- [Exercise] Without the pictures, repeat all of the data exactly as it appears below.

── Supplied material ──

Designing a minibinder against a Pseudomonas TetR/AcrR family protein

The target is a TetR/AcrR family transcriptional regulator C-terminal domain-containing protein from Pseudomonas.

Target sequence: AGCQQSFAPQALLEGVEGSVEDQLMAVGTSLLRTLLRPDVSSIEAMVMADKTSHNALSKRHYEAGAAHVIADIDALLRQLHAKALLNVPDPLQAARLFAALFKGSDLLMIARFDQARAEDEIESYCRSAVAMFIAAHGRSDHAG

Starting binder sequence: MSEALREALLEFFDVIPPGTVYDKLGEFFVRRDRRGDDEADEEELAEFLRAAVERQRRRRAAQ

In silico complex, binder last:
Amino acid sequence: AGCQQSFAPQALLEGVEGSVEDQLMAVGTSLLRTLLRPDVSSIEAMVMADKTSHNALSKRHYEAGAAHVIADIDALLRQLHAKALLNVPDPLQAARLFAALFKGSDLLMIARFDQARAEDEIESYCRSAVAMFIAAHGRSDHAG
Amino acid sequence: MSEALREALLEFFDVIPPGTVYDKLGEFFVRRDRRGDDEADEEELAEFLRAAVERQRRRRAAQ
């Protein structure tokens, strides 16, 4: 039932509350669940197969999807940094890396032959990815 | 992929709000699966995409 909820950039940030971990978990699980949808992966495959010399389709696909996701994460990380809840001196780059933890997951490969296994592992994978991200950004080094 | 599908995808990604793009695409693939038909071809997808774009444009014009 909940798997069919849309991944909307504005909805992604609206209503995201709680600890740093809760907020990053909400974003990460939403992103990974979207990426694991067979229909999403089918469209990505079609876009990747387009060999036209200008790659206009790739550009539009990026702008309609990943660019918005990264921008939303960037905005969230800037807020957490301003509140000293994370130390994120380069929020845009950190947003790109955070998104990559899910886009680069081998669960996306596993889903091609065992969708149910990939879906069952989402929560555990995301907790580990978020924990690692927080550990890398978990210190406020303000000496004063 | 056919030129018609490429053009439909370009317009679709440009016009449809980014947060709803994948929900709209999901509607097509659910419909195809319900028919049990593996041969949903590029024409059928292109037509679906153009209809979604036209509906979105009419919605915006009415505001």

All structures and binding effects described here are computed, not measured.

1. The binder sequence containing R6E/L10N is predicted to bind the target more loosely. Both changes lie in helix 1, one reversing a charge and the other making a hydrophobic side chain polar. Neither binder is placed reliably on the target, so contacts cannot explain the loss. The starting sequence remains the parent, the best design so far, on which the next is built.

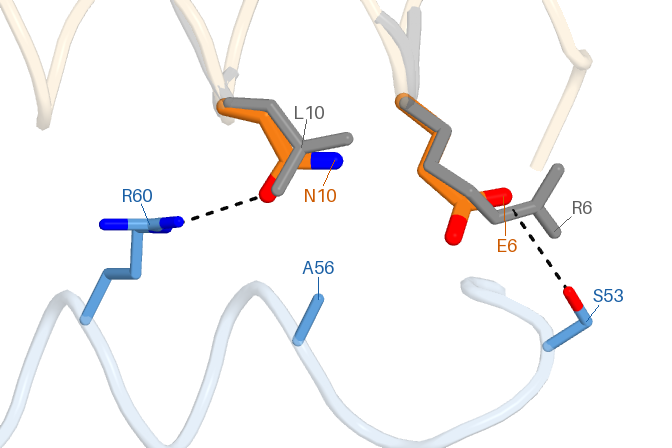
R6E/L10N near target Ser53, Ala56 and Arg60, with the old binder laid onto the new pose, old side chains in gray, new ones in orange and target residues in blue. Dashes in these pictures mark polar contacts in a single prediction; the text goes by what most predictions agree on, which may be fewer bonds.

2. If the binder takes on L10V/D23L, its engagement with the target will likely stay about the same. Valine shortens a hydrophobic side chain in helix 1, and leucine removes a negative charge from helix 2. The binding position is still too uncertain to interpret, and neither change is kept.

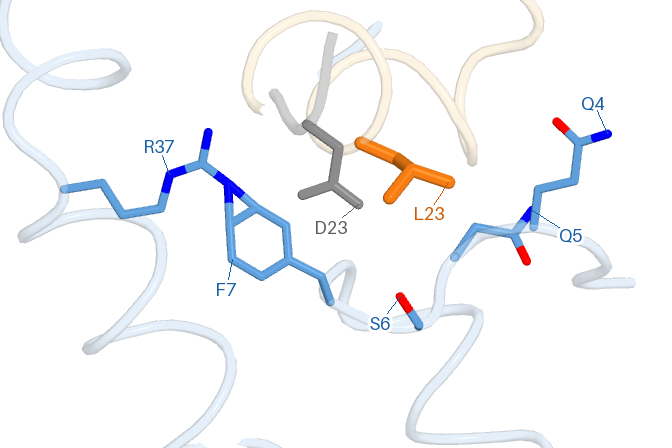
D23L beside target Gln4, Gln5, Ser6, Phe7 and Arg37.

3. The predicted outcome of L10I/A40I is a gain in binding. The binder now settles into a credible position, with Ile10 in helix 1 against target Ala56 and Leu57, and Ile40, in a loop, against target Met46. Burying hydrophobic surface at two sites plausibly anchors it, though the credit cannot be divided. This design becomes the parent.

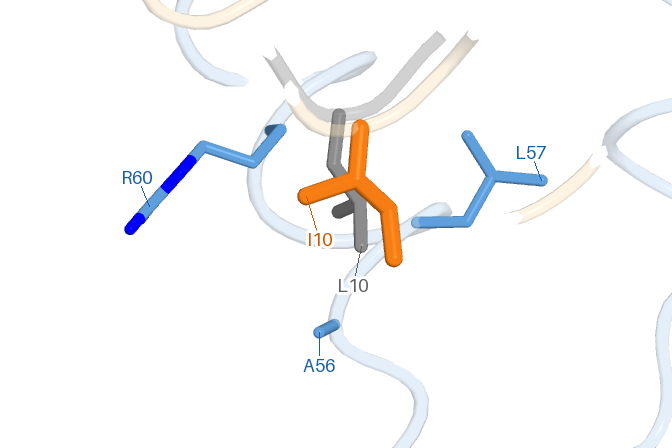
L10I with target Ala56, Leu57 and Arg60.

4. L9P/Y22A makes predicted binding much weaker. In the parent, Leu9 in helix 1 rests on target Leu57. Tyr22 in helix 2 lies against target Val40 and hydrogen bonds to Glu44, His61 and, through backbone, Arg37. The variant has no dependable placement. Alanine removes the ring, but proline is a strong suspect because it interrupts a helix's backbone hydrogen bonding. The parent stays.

───

- [Result of the exercise]
Designing a minibinder against a Pseudomonas TetR/AcrR family protein

The target is a TetR/AcrR family transcriptional regulator C-terminal domain-containing protein from Pseudomonas.

Target sequence: AGCQQSFAPQALLEGVEGSVEDQLMAVGTSLLRTLLRPDVSSIEAMVMADKTSHNALSKRHYEAGAAHVIADIDALLRQLHAKALLNVPDPLQAARLFAALFKGSDLLMIARFDQARAEDEIESYCRSAVAMFIAAHGRSDHAG

Starting binder sequence: MSEALREALLEFFDVIPPGTVYDKLGEFFVRRDRRGDDEADEEELAEFLRAAVERQRRRRAAQ

In silico complex, binder last:
Amino acid sequence: AGCQQSFAPQALLEGVEGSVEDQLMAVGTSLLRTLLRPDVSSIEAMVMADKTSHNALSKRHYEAGAAHVIADIDALLRQLHAKALLNVPDPLQAARLFAALFKGSDLLMIARFDQARAEDEIESYCRSAVAMFIAAHGRSDHAG
Amino acid sequence: MSEALREALLEFFDVIPPGTVYDKLGEFFVRRDRRGDDEADEEELAEFLRAAVERQRRRRAAQ
């Protein structure tokens, strides 16, 4: 039932509350669940197969999807940094890396032959990815 | 992929709000699966995409 909820950039940030971990978990699980949808992966495959010399389709696909996701994460990380809840001196780059933890997951490969296994592992994978991200950004080094 | 599908995808990604793009695409693939038909071809997808774009444009014009 909940798997069919849309991944909307504005909805992604609206209503995201709680600890740093809760907020990053909400974003990460939403992103990974979207990426694991067979229909999403089918469209990505079609876009990747387009060999036209200008790659206009790739550009539009990026702008309609990943660019918005990264921008939303960037905005969230800037807020957490301003509140000293994370130390994120380069929020845009950190947003790109955070998104990559899910886009680069081998669960996306596993889903091609065992969708149910990939879906069952989402929560555990995301907790580990978020924990690692927080550990890398978990210190406020303000000496004063 | 056919030129018609490429053009439909370009317009679709440009016009449809980014947060709803994948929900709209999901509607097509659910419909195809319900028919049990593996041969949903590029024409059928292109037509679906153009209809979604036209509906979105009419919605915006009415505001």

All structures and binding effects described here are computed, not measured.

1. The binder sequence containing R6E/L10N is predicted to bind the target more loosely. Both changes lie in helix 1, one reversing a charge and the other making a hydrophobic side chain polar. Neither binder is placed reliably on the target, so contacts cannot explain the loss. The starting sequence remains the parent, the best design so far, on which the next is built.

R6E/L10N near target Ser53, Ala56 and Arg60, with the old binder laid onto the new pose, old side chains in gray, new ones in orange and target residues in blue. Dashes in these pictures mark polar contacts in a single prediction; the text goes by what most predictions agree on, which may be fewer bonds.

2. If the binder takes on L10V/D23L, its engagement with the target will likely stay about the same. Valine shortens a hydrophobic side chain in helix 1, and leucine removes a negative charge from helix 2. The binding position is still too uncertain to interpret, and neither change is kept.

D23L beside target Gln4, Gln5, Ser6, Phe7 and Arg37.

3. The predicted outcome of L10I/A40I is a gain in binding. The binder now settles into a credible position, with Ile10 in helix 1 against target Ala56 and Leu57, and Ile40, in a loop, against target Met46. Burying hydrophobic surface at two sites plausibly anchors it, though the credit cannot be divided. This design becomes the parent.

L10I with target Ala56, Leu57 and Arg60.

4. L9P/Y22A makes predicted binding much weaker. In the parent, Leu9 in helix 1 rests on target Leu57. Tyr22 in helix 2 lies against target Val40 and hydrogen bonds to Glu44, His61 and, through backbone, Arg37. The variant has no dependable placement. Alanine removes the ring, but proline is a strong suspect because it interrupts a helix's backbone hydrogen bonding. The parent stays.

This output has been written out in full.